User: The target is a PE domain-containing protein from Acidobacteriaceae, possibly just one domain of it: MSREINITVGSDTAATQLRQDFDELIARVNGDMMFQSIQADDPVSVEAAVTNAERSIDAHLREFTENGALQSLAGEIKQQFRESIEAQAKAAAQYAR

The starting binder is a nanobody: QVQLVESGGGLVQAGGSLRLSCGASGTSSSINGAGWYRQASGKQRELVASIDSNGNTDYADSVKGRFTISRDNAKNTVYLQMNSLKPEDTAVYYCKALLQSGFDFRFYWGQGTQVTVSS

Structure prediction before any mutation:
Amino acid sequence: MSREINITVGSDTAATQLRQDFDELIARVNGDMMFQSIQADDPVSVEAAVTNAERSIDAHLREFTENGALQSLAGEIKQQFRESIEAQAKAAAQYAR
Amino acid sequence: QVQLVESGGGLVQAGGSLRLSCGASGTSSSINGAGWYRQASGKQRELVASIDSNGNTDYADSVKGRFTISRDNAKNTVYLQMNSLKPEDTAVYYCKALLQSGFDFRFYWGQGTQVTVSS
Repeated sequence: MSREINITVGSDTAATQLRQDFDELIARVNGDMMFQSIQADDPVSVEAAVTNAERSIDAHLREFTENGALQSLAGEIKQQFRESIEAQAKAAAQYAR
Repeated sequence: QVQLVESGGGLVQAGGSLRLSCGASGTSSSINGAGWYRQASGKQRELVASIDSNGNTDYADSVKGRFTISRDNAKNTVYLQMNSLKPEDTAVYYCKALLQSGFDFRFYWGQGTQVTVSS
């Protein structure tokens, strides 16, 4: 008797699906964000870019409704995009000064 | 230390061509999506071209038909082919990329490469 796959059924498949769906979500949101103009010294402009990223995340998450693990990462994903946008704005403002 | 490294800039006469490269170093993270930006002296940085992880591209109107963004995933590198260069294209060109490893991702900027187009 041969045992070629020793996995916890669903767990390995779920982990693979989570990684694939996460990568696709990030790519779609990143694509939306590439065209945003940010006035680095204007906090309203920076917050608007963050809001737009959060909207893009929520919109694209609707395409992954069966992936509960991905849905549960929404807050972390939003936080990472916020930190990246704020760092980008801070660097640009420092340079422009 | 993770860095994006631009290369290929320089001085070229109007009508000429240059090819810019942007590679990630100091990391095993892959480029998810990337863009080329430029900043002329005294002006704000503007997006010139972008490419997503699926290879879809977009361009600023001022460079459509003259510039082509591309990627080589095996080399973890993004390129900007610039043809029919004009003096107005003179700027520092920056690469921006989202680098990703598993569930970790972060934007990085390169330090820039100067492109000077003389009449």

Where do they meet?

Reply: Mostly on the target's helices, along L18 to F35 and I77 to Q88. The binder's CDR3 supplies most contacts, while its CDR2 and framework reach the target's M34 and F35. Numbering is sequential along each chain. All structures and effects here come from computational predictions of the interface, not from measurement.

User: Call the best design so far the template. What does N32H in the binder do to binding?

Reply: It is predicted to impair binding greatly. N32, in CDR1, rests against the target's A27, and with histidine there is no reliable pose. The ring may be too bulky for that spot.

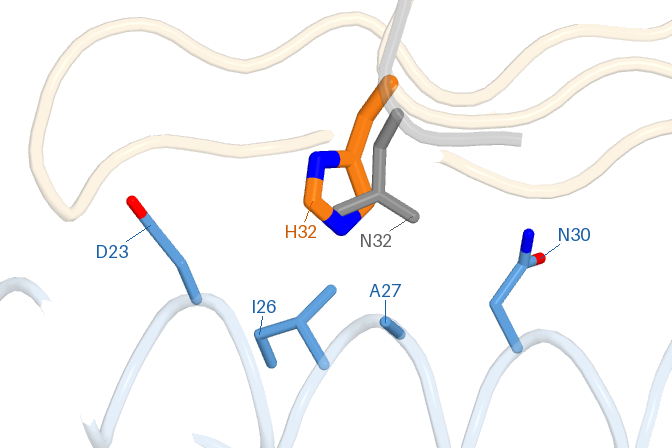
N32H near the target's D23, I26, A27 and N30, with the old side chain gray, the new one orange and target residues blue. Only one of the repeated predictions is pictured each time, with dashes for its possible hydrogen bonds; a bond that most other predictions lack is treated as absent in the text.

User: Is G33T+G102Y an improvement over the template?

=-=-=-=-=

INSTRUCTIONS TO FOLLOW
Search the data for the string "binder" and copy out every line where it is found.

ANSWER SPACE
The starting binder is a nanobody: QVQLVESGGGLVQAGGSLRLSCGASGTSSSINGAGWYRQASGKQRELVASIDSNGNTDYADSVKGRFTISRDNAKNTVYLQMNSLKPEDTAVYYCKALLQSGFDFRFYWGQGTQVTVSS
Reply: Mostly on the target's helices, along L18 to F35 and I77 to Q88. The binder's CDR3 supplies most contacts, while its CDR2 and framework reach the target's M34 and F35. Numbering is sequential along each chain. All structures and effects here come from computational predictions of the interface, not from measurement.
User: Call the best design so far the template. What does N32H in the binder do to binding?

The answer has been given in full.